When Search Can't See What You Mean

In the first post, I described the moment when good organization still isn't enough. You can tag perfectly and still not find what you need, because you're searching for a concept and your note used different words. That's the ceiling of keyword search.

I have around 1,900 markdown files across three Obsidian vaults. If you're not an Obsidian user, you can just think of this as 1,900 text files in three different folders. They're tagged, linked, and structured with frontmatter, or more simply put, page properties. The organization is solid. But when I search for "authentication," I don't find my note about "session token management." When I search for "AI assistant," I miss the note about "Claude Desktop." The information is there. The search just can't see it.

Obsidian's built-in search, and most plugins that extend it, work on the same principle: match the characters you typed against the characters in your files. Some add functions to improve the keyword matches, but they're still searching for text only, not meaning.

Semantic search works differently. Instead of matching strings, it converts both your query and your notes into numerical representations and measures how close they are in meaning. "Authentication" and "session token management" end up near each other in this numerical space, because they're about the same concept. The search understands what you mean, not just what you typed.

Why CK Search

There are several tools that can add semantic search to Obsidian. I evaluated a few before settling on CK Search. CK Search isn't Obsidian-specific. It searches through any directory with text files.

The two things that mattered most to me: CK Search works without Obsidian running, and it has a built-in MCP server. The first means I can search from the command line, from scripts, from anywhere. The second means Claude Code can use it directly as a tool without additional dependencies, configuration or setup. It's also built in Rust, a language known for its speed.

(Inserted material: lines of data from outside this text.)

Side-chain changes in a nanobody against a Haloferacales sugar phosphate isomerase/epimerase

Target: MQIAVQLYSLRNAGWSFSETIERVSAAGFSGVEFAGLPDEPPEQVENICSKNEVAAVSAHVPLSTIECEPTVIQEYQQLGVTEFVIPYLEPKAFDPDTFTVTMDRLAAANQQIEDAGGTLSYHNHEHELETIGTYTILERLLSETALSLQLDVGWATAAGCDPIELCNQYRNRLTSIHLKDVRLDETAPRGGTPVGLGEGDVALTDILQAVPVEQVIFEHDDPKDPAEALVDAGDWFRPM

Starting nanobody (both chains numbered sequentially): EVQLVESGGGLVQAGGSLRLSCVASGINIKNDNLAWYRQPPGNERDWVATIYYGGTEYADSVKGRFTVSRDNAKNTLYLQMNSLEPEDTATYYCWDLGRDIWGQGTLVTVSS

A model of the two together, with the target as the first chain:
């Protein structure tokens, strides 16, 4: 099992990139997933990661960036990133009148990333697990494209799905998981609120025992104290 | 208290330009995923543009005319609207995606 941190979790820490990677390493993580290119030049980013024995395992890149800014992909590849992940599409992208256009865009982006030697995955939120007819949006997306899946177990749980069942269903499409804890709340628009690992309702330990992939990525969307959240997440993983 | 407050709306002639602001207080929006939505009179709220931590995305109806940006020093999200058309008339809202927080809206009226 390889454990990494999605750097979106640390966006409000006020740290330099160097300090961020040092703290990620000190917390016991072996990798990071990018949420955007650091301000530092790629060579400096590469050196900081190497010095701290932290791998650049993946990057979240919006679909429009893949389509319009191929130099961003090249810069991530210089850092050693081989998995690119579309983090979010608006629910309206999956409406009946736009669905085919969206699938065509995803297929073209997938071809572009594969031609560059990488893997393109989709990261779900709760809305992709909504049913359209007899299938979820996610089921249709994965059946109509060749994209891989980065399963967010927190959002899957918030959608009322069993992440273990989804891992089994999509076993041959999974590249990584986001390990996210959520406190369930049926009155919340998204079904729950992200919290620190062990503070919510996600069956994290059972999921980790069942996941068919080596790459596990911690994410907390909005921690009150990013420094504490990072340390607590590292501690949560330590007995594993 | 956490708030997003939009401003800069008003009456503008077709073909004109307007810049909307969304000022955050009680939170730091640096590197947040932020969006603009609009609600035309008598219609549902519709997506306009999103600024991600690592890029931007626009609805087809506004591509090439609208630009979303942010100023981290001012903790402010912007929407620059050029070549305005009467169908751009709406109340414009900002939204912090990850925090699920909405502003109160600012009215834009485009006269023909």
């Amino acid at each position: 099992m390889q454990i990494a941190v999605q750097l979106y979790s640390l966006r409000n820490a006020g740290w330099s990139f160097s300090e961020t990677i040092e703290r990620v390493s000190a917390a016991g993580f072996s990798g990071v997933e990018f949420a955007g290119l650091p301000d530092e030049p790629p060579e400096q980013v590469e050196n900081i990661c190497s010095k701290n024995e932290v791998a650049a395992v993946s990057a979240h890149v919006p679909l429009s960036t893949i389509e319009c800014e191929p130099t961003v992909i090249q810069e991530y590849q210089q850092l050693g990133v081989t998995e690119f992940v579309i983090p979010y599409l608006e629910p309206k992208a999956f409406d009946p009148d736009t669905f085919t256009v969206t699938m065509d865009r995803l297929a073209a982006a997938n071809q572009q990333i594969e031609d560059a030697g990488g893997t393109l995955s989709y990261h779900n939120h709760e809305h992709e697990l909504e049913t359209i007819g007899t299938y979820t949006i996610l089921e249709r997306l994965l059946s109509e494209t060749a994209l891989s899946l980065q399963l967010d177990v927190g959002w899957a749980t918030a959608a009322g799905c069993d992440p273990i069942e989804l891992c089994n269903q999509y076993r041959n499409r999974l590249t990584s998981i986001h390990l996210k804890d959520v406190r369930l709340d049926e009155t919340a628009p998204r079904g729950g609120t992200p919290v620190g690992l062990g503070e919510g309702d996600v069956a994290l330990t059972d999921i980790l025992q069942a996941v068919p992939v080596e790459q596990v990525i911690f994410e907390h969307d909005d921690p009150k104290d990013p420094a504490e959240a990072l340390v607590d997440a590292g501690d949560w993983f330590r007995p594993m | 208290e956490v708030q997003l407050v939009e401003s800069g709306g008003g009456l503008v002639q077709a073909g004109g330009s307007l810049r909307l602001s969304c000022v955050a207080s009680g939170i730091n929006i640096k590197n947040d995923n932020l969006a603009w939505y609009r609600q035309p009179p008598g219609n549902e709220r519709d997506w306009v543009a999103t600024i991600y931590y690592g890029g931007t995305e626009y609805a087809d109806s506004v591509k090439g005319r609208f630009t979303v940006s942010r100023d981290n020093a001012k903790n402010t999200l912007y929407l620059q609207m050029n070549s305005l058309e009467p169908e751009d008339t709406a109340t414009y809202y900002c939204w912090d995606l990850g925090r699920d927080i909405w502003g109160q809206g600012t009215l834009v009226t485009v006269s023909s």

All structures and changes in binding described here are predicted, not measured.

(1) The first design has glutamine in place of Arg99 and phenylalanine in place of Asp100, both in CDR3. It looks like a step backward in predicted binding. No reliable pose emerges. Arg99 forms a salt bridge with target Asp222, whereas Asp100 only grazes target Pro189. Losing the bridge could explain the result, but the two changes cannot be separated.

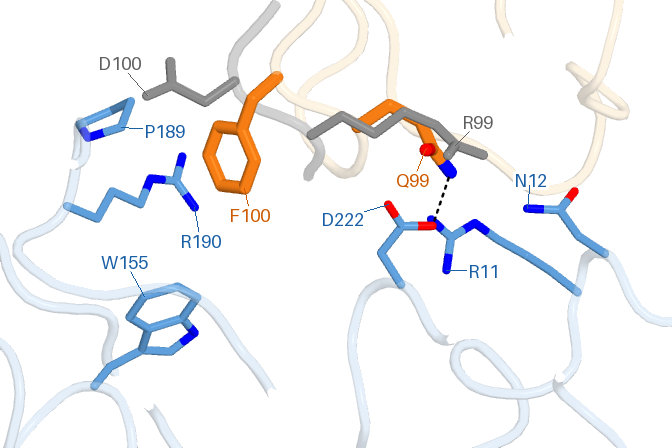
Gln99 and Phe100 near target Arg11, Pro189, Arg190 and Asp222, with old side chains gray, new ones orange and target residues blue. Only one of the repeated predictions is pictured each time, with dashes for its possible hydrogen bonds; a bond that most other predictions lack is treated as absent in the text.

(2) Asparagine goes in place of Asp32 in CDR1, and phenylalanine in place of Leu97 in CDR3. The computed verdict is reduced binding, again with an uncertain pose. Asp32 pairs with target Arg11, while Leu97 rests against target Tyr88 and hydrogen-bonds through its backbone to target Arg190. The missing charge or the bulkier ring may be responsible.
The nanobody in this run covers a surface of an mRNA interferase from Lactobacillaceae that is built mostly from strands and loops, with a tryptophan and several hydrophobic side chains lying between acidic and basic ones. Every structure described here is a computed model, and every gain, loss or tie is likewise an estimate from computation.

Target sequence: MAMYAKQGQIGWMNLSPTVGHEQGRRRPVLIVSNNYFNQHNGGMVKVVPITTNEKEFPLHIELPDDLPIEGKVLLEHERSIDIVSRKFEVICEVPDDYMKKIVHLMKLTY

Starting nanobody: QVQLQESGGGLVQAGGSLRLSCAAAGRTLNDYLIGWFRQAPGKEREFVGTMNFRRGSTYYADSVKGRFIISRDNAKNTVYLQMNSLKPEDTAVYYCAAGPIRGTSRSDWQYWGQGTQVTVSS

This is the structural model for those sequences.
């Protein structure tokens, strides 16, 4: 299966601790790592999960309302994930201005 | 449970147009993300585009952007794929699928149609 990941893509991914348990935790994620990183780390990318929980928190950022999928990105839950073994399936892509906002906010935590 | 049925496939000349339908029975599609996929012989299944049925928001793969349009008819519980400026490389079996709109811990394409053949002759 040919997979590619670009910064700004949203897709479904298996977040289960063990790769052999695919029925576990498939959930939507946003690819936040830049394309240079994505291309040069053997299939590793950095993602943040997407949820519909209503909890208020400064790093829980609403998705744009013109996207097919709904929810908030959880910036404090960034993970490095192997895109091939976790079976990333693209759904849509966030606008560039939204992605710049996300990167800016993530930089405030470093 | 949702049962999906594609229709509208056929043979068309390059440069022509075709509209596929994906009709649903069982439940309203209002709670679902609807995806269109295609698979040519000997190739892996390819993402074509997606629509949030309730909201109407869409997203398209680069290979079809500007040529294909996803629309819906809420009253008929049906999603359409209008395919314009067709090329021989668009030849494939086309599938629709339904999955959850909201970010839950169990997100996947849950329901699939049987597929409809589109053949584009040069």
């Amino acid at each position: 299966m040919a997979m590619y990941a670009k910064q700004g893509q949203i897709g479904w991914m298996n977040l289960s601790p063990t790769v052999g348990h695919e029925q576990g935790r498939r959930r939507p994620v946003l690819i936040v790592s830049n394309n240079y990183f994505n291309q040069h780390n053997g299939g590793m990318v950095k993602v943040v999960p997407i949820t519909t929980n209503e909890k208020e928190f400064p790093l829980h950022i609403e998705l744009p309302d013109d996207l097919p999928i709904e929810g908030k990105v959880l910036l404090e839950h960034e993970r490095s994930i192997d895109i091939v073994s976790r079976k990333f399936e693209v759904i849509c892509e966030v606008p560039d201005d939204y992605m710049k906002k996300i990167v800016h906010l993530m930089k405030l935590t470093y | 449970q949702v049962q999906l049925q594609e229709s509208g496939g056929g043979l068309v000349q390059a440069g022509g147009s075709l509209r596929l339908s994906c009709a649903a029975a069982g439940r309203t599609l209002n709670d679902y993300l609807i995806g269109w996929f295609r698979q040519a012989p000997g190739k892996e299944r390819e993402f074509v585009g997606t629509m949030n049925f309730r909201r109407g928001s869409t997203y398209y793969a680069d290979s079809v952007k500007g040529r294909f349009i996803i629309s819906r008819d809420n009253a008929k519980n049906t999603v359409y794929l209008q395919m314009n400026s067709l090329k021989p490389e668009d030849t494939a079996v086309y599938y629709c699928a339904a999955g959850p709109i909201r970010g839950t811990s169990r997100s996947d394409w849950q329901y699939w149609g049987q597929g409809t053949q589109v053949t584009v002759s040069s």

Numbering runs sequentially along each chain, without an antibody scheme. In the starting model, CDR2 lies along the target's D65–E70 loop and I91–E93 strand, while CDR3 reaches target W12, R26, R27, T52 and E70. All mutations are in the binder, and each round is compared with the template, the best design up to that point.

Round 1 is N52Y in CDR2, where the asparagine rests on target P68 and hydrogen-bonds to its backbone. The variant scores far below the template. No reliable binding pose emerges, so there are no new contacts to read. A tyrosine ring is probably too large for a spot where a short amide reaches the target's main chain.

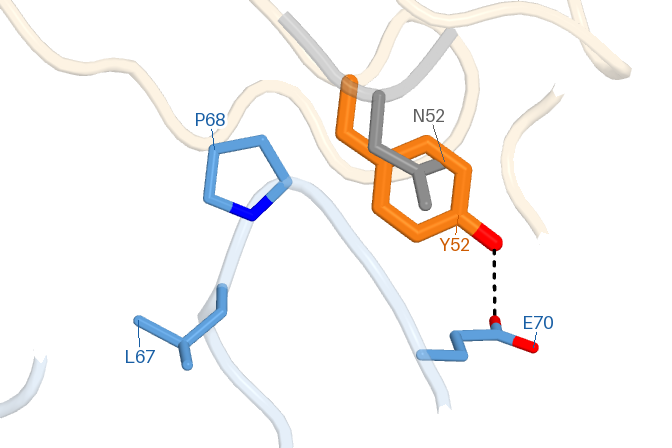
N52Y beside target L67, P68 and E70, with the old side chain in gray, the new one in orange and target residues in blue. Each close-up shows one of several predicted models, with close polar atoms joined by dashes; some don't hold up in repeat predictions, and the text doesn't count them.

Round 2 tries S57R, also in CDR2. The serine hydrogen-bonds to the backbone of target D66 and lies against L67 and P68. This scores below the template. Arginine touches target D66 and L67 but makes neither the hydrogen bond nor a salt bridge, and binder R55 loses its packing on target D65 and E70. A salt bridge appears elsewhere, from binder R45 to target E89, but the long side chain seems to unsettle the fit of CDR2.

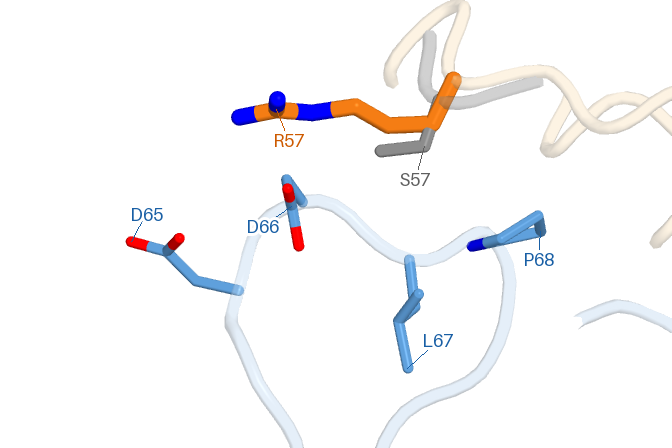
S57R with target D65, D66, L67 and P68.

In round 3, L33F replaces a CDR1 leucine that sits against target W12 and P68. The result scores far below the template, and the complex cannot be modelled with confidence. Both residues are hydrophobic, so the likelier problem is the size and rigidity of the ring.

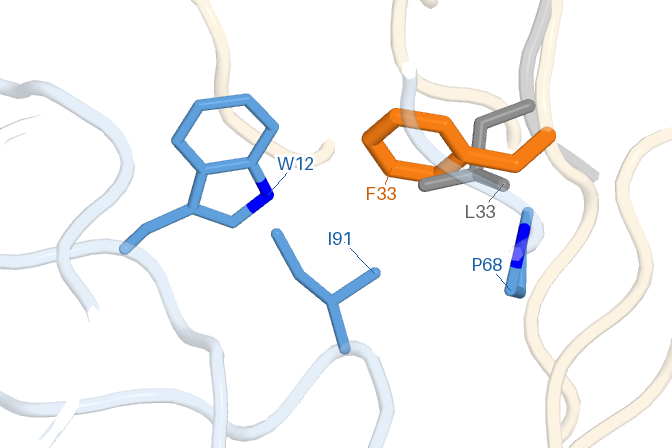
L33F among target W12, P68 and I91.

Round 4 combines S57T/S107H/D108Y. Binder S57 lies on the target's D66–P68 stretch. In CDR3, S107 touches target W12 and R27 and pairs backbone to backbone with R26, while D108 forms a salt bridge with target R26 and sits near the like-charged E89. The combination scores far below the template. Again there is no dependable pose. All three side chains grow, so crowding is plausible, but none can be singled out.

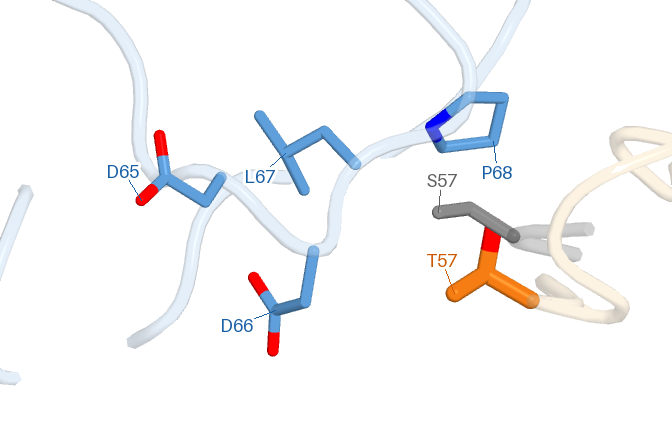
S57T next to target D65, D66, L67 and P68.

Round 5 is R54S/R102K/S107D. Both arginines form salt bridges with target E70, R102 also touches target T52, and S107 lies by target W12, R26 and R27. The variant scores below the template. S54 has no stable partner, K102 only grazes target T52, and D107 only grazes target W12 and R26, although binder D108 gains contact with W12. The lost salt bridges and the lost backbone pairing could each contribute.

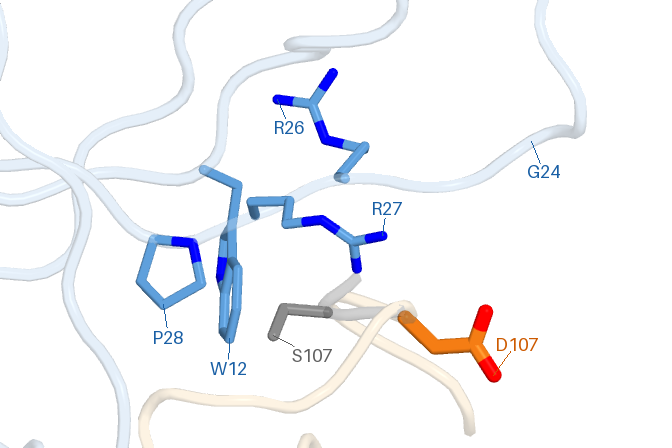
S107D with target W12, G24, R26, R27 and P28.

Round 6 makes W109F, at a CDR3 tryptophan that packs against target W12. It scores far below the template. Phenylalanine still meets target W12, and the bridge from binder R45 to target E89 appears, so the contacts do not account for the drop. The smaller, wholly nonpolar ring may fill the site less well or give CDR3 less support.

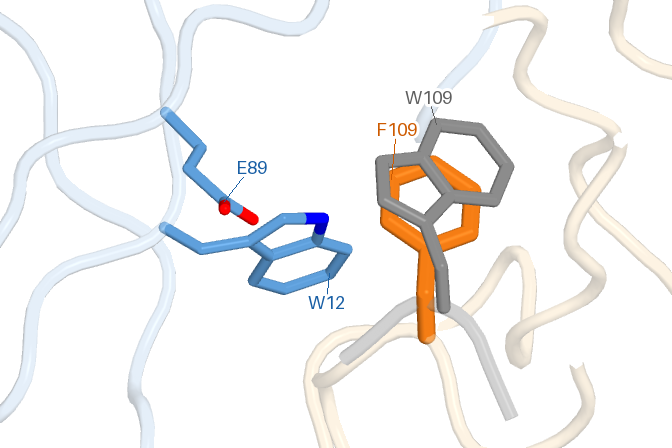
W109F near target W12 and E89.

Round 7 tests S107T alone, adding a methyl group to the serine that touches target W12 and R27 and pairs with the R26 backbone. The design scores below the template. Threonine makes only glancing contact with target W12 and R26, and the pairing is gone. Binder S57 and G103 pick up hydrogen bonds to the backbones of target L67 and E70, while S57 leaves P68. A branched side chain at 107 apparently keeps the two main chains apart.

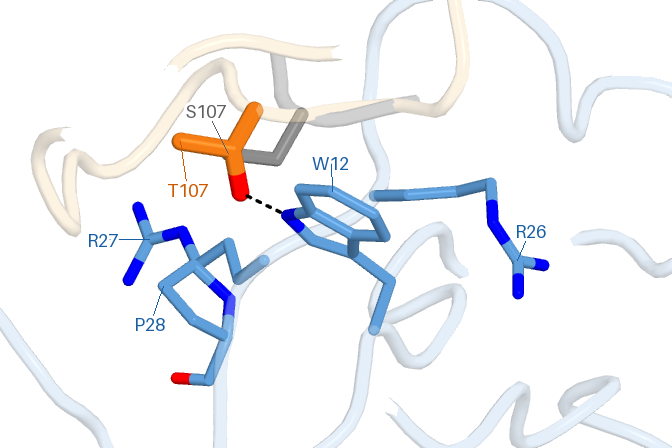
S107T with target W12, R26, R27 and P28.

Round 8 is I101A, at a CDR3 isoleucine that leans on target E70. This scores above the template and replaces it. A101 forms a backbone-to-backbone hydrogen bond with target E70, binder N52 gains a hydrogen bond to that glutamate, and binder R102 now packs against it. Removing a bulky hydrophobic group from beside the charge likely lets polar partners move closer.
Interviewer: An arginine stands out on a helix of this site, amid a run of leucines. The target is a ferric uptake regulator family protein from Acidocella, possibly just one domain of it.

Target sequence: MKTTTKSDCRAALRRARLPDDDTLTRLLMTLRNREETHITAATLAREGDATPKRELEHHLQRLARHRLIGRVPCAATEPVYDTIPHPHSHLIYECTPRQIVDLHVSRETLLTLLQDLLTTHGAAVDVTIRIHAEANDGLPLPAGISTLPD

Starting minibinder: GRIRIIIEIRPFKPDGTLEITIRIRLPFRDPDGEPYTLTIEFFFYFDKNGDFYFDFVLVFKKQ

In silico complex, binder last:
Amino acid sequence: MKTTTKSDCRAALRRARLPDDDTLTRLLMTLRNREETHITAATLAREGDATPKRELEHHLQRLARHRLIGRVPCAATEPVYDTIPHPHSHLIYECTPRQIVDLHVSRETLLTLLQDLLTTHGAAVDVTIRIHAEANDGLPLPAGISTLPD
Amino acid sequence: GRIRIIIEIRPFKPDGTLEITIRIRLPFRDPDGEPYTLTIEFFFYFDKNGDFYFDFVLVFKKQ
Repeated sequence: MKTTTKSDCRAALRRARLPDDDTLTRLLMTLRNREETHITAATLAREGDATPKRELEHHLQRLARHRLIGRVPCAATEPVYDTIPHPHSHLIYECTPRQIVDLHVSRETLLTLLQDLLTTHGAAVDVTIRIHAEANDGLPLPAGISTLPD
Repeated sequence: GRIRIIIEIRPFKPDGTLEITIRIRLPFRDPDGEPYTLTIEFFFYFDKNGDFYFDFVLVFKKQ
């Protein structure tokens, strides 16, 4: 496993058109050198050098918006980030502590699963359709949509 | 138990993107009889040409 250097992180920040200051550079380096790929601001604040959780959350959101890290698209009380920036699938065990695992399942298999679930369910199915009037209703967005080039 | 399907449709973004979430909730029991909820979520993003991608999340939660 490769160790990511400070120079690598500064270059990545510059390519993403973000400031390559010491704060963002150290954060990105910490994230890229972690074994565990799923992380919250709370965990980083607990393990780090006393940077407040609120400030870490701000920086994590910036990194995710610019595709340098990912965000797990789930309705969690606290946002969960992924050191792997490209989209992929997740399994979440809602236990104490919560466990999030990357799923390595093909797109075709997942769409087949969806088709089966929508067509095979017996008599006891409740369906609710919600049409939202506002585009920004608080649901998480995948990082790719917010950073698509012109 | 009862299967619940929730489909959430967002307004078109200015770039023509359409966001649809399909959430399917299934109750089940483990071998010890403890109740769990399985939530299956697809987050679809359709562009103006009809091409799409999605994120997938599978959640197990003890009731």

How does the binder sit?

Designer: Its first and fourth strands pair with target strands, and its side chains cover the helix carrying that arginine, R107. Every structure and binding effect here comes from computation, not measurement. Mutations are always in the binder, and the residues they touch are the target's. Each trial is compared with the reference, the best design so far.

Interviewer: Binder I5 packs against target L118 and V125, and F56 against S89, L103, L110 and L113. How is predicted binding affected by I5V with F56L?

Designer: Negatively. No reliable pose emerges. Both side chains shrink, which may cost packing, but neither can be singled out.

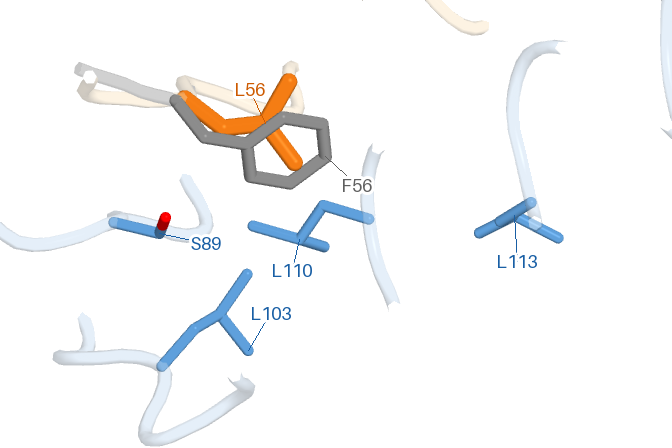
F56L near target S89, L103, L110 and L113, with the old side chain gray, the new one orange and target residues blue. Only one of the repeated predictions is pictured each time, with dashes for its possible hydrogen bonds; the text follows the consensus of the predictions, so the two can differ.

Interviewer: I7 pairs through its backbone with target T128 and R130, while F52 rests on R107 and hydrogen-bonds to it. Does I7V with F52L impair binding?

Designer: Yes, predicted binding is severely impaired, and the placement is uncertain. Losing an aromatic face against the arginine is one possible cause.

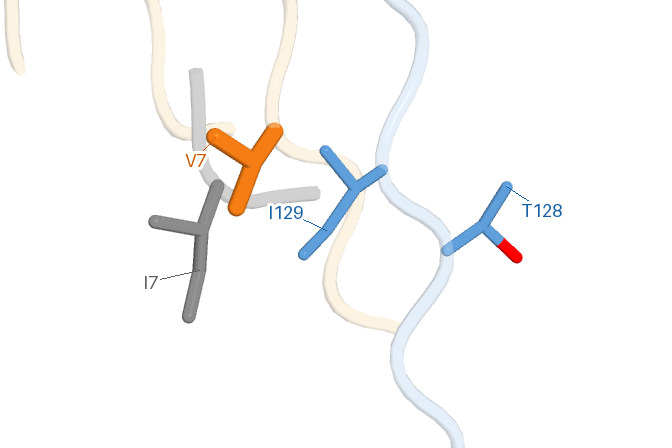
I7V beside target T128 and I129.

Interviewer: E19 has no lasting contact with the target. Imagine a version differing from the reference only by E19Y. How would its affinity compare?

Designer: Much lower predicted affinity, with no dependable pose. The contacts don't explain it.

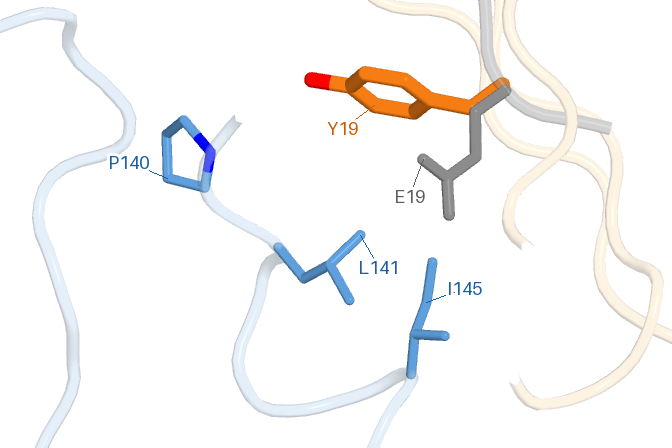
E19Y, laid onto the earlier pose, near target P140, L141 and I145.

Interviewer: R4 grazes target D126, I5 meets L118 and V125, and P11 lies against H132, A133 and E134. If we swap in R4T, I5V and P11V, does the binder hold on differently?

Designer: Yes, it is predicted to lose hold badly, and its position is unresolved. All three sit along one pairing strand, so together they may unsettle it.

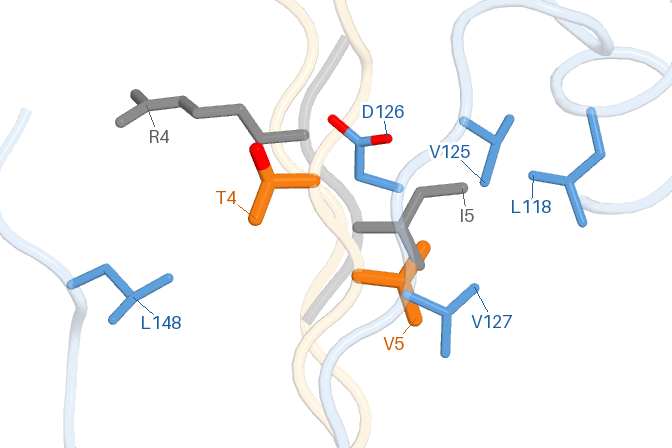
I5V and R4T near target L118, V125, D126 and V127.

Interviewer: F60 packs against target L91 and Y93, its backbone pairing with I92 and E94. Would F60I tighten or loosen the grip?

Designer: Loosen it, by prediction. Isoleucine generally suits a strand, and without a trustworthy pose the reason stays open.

One thing to know upfront: CK Search has no GUI. There's no Obsidian plugin with a search bar. It's a command-line tool, and that's by design — it's built to be used by AI agents and scripts, not clicked through manually. If you're looking for a point-and-click semantic search experience inside Obsidian, Smart Connections or Copilot might be a better fit. If you're building a system where an AI agent queries your notes programmatically, CK Search is the better tool.